La Reserva Federal rebaja su previsión de crecimiento, pero mantiene sin apenas cambios la previsión de inflación en 2009. También se ha producido un cambio significativo en la Reserva Federal, que publicó el 20 de mayo las actas de su última reunión de política monetaria. En las mismas se recogen las nuevas estimaciones de crecimiento e inflación para los años 2009 y 2010. Respecto al crecimiento en 2009 revisó a la baja su estimación central desde un descenso del 0,9% al 1,7%. En cambio, sólo revisó cuatro décimas a la baja el crecimiento de 2010 hasta el 2,5%. Respecto a la inflación no varió sustancialmente su previsión de inflación subyacente para 2009 que es de un 1,3%. En este contexto es previsible que se mantenga durante todo el 2009 el tipo de interés de referencia en el rango 0%-0,25%.
El Banco de Inglaterra aumenta la cuantía dedicada a la compra de deuda pública y el Banco de Japón se vuelve más optimista.

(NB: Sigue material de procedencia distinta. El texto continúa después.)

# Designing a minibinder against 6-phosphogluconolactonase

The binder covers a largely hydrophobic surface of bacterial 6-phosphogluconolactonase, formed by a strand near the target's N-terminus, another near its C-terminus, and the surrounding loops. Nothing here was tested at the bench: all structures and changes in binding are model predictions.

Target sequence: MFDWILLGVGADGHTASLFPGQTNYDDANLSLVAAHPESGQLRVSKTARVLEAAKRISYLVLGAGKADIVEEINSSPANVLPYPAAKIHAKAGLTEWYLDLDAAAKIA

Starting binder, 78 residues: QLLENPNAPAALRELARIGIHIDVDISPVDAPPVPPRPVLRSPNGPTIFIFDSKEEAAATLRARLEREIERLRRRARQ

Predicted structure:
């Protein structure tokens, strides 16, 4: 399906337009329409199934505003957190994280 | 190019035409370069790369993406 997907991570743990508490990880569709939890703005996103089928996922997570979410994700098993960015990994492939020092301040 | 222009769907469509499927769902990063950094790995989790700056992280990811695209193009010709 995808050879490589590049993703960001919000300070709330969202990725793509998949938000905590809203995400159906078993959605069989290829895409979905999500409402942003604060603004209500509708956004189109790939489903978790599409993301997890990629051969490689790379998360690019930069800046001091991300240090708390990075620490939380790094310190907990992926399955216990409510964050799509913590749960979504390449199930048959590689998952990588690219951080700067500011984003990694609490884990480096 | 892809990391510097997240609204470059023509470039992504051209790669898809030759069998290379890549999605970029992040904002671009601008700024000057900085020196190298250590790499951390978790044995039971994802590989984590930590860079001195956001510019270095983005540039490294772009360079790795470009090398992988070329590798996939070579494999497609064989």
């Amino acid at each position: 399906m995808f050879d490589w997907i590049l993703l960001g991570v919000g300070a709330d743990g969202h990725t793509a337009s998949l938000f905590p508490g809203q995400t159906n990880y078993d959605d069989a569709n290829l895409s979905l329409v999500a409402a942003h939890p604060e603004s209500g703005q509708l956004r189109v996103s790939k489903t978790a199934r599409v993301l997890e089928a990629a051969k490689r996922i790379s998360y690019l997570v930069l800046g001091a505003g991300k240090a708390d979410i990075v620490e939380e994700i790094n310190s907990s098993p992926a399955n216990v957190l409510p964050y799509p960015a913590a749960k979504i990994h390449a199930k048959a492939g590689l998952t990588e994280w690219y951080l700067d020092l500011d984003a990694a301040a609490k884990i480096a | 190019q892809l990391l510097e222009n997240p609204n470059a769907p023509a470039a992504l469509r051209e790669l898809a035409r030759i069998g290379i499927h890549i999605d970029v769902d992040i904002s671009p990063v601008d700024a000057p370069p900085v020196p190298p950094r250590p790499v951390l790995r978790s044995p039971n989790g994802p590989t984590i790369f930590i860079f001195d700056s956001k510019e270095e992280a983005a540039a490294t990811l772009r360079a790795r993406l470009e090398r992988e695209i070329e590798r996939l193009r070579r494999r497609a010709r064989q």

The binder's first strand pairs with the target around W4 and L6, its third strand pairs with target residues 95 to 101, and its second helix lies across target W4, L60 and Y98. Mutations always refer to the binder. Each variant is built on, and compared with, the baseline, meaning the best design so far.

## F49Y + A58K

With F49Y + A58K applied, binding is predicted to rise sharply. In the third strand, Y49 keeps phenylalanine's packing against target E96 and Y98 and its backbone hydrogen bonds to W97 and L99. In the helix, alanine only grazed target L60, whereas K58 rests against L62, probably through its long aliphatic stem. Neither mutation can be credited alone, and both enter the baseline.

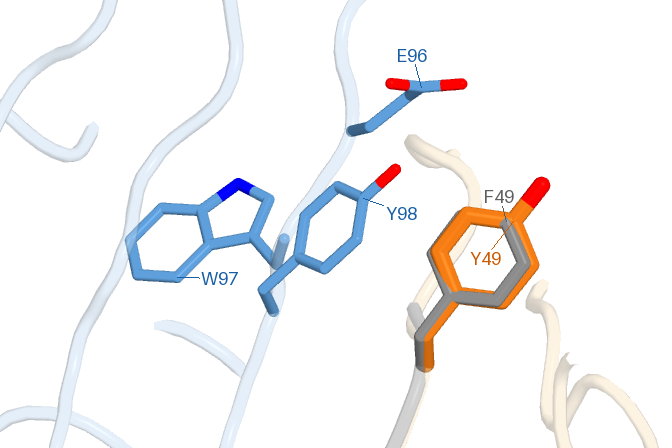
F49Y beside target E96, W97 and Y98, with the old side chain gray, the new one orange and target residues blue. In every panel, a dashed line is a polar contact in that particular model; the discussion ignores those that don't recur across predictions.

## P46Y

Por su parte, el Banco de Inglaterra mantuvo el tipo de interés de referencia inalterado en el 0,5%. En el comunicado oficial destacó la significativa desaceleración en los últimos meses y la elevada tasa de inflación consecuencia de la fuerte depreciación de la libra esterlina. Además, el banco central anunció la extensión del plan de compra de deuda pública en el mercado secundario, incrementando en 50.000 millones de libras esterlinas el presupuesto para la compra de bonos.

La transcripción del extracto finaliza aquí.